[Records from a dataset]
- - -

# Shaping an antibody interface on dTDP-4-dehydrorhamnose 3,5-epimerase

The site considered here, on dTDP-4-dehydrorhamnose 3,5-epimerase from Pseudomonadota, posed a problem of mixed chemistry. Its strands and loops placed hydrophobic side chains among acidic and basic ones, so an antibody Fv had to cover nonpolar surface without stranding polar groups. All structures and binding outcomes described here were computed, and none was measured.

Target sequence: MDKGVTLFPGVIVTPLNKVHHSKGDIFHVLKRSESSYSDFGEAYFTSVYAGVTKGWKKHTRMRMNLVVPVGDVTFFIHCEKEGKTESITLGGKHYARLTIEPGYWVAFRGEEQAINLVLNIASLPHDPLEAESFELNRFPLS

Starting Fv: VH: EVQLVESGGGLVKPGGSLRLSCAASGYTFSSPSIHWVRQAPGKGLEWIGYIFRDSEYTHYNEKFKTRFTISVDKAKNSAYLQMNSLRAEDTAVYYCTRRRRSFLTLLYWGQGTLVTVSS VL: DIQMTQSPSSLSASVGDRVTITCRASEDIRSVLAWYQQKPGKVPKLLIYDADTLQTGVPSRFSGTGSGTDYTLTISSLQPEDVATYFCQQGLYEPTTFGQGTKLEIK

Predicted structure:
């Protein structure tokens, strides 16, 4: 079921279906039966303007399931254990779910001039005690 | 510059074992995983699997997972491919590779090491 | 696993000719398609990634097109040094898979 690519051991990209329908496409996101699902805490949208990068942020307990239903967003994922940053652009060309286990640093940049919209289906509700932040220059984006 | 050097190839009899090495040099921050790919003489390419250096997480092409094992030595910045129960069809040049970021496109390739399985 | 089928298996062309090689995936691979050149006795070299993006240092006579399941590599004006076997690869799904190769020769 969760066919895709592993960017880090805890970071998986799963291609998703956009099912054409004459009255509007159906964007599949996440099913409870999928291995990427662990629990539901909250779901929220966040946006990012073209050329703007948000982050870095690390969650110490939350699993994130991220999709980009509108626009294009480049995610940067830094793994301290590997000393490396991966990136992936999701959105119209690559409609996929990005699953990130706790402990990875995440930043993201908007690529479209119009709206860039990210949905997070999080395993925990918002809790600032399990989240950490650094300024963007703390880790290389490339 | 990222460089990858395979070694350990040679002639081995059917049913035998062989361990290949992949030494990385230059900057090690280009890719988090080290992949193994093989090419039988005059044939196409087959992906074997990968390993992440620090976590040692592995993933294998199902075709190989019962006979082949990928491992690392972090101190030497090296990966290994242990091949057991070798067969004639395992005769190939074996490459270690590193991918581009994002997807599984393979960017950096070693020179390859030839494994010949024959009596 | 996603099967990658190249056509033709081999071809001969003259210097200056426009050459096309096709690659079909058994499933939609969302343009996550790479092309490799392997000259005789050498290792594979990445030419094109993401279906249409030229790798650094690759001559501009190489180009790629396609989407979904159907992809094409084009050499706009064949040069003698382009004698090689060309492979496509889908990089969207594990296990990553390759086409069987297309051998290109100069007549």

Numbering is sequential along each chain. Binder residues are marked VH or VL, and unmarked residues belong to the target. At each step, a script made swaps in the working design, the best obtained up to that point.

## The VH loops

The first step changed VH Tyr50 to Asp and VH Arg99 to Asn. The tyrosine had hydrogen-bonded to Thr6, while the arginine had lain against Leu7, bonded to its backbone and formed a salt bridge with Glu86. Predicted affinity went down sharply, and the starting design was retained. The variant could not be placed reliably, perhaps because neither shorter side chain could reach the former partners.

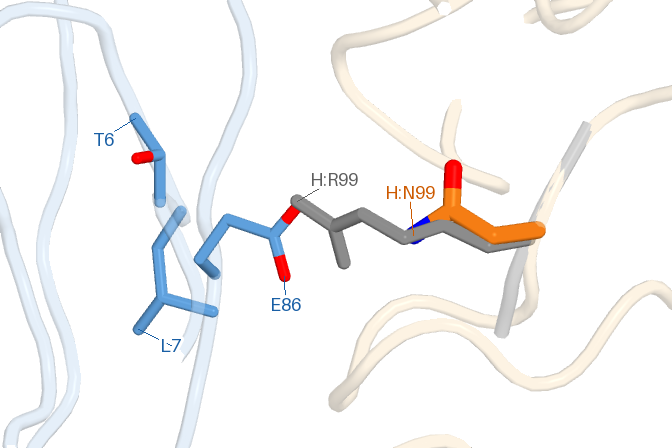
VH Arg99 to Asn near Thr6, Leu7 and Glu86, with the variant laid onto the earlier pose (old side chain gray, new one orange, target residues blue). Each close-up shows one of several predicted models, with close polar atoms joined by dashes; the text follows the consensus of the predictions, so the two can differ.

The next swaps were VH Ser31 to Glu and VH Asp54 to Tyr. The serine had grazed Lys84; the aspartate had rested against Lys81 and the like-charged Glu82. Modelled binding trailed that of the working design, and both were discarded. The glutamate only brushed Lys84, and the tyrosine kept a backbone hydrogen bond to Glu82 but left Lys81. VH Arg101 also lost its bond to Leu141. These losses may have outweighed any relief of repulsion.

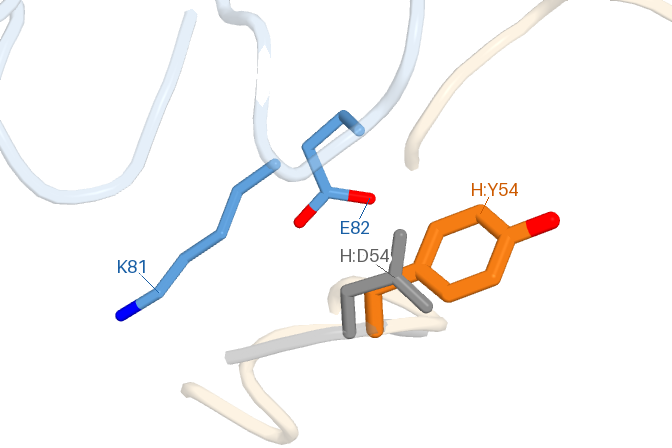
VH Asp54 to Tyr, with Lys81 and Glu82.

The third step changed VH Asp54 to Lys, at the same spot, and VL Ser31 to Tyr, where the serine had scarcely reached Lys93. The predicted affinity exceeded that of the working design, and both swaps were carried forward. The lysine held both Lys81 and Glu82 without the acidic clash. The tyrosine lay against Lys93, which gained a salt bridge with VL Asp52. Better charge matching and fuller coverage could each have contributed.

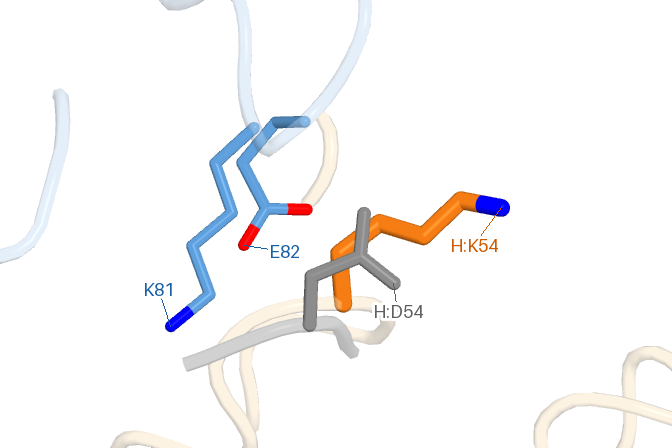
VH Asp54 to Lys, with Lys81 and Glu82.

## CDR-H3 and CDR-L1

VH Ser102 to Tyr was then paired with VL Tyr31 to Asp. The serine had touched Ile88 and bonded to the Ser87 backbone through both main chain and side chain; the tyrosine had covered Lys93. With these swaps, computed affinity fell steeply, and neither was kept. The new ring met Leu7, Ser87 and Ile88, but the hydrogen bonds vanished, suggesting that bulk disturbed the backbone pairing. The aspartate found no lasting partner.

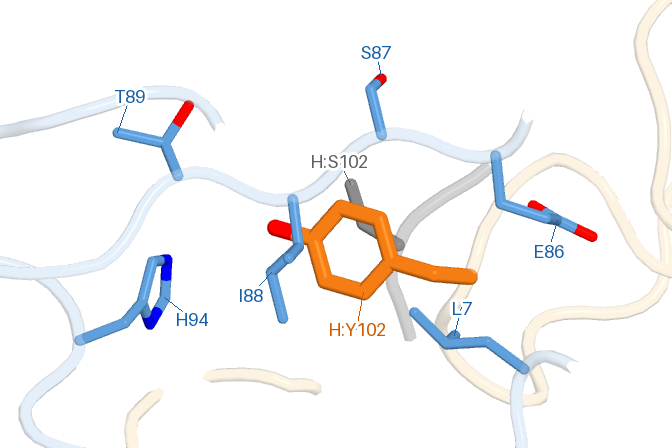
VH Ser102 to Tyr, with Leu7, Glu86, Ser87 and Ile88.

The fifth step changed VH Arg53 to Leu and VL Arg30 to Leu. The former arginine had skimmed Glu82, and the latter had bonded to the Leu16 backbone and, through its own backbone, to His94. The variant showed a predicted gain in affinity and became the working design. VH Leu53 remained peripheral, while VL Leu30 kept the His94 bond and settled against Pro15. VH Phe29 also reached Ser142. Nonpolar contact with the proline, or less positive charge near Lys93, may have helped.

- - -

- _REQUIRED ACTION_
Write out all of the data above exactly, without any of its pictures.

- _WRITTEN REPLY_
# Shaping an antibody interface on dTDP-4-dehydrorhamnose 3,5-epimerase

The site considered here, on dTDP-4-dehydrorhamnose 3,5-epimerase from Pseudomonadota, posed a problem of mixed chemistry. Its strands and loops placed hydrophobic side chains among acidic and basic ones, so an antibody Fv had to cover nonpolar surface without stranding polar groups. All structures and binding outcomes described here were computed, and none was measured.

Target sequence: MDKGVTLFPGVIVTPLNKVHHSKGDIFHVLKRSESSYSDFGEAYFTSVYAGVTKGWKKHTRMRMNLVVPVGDVTFFIHCEKEGKTESITLGGKHYARLTIEPGYWVAFRGEEQAINLVLNIASLPHDPLEAESFELNRFPLS

Starting Fv: VH: EVQLVESGGGLVKPGGSLRLSCAASGYTFSSPSIHWVRQAPGKGLEWIGYIFRDSEYTHYNEKFKTRFTISVDKAKNSAYLQMNSLRAEDTAVYYCTRRRRSFLTLLYWGQGTLVTVSS VL: DIQMTQSPSSLSASVGDRVTITCRASEDIRSVLAWYQQKPGKVPKLLIYDADTLQTGVPSRFSGTGSGTDYTLTISSLQPEDVATYFCQQGLYEPTTFGQGTKLEIK

Predicted structure:
């Protein structure tokens, strides 16, 4: 079921279906039966303007399931254990779910001039005690 | 510059074992995983699997997972491919590779090491 | 696993000719398609990634097109040094898979 690519051991990209329908496409996101699902805490949208990068942020307990239903967003994922940053652009060309286990640093940049919209289906509700932040220059984006 | 050097190839009899090495040099921050790919003489390419250096997480092409094992030595910045129960069809040049970021496109390739399985 | 089928298996062309090689995936691979050149006795070299993006240092006579399941590599004006076997690869799904190769020769 969760066919895709592993960017880090805890970071998986799963291609998703956009099912054409004459009255509007159906964007599949996440099913409870999928291995990427662990629990539901909250779901929220966040946006990012073209050329703007948000982050870095690390969650110490939350699993994130991220999709980009509108626009294009480049995610940067830094793994301290590997000393490396991966990136992936999701959105119209690559409609996929990005699953990130706790402990990875995440930043993201908007690529479209119009709206860039990210949905997070999080395993925990918002809790600032399990989240950490650094300024963007703390880790290389490339 | 990222460089990858395979070694350990040679002639081995059917049913035998062989361990290949992949030494990385230059900057090690280009890719988090080290992949193994093989090419039988005059044939196409087959992906074997990968390993992440620090976590040692592995993933294998199902075709190989019962006979082949990928491992690392972090101190030497090296990966290994242990091949057991070798067969004639395992005769190939074996490459270690590193991918581009994002997807599984393979960017950096070693020179390859030839494994010949024959009596 | 996603099967990658190249056509033709081999071809001969003259210097200056426009050459096309096709690659079909058994499933939609969302343009996550790479092309490799392997000259005789050498290792594979990445030419094109993401279906249409030229790798650094690759001559501009190489180009790629396609989407979904159907992809094409084009050499706009064949040069003698382009004698090689060309492979496509889908990089969207594990296990990553390759086409069987297309051998290109100069007549």

Numbering is sequential along each chain. Binder residues are marked VH or VL, and unmarked residues belong to the target. At each step, a script made swaps in the working design, the best obtained up to that point.

## The VH loops

The first step changed VH Tyr50 to Asp and VH Arg99 to Asn. The tyrosine had hydrogen-bonded to Thr6, while the arginine had lain against Leu7, bonded to its backbone and formed a salt bridge with Glu86. Predicted affinity went down sharply, and the starting design was retained. The variant could not be placed reliably, perhaps because neither shorter side chain could reach the former partners.

VH Arg99 to Asn near Thr6, Leu7 and Glu86, with the variant laid onto the earlier pose (old side chain gray, new one orange, target residues blue). Each close-up shows one of several predicted models, with close polar atoms joined by dashes; the text follows the consensus of the predictions, so the two can differ.

The next swaps were VH Ser31 to Glu and VH Asp54 to Tyr. The serine had grazed Lys84; the aspartate had rested against Lys81 and the like-charged Glu82. Modelled binding trailed that of the working design, and both were discarded. The glutamate only brushed Lys84, and the tyrosine kept a backbone hydrogen bond to Glu82 but left Lys81. VH Arg101 also lost its bond to Leu141. These losses may have outweighed any relief of repulsion.

VH Asp54 to Tyr, with Lys81 and Glu82.

The third step changed VH Asp54 to Lys, at the same spot, and VL Ser31 to Tyr, where the serine had scarcely reached Lys93. The predicted affinity exceeded that of the working design, and both swaps were carried forward. The lysine held both Lys81 and Glu82 without the acidic clash. The tyrosine lay against Lys93, which gained a salt bridge with VL Asp52. Better charge matching and fuller coverage could each have contributed.

VH Asp54 to Lys, with Lys81 and Glu82.

## CDR-H3 and CDR-L1

VH Ser102 to Tyr was then paired with VL Tyr31 to Asp. The serine had touched Ile88 and bonded to the Ser87 backbone through both main chain and side chain; the tyrosine had covered Lys93. With these swaps, computed affinity fell steeply, and neither was kept. The new ring met Leu7, Ser87 and Ile88, but the hydrogen bonds vanished, suggesting that bulk disturbed the backbone pairing. The aspartate found no lasting partner.

VH Ser102 to Tyr, with Leu7, Glu86, Ser87 and Ile88.

The fifth step changed VH Arg53 to Leu and VL Arg30 to Leu. The former arginine had skimmed Glu82, and the latter had bonded to the Leu16 backbone and, through its own backbone, to His94. The variant showed a predicted gain in affinity and became the working design. VH Leu53 remained peripheral, while VL Leu30 kept the His94 bond and settled against Pro15. VH Phe29 also reached Ser142. Nonpolar contact with the proline, or less positive charge near Lys93, may have helped.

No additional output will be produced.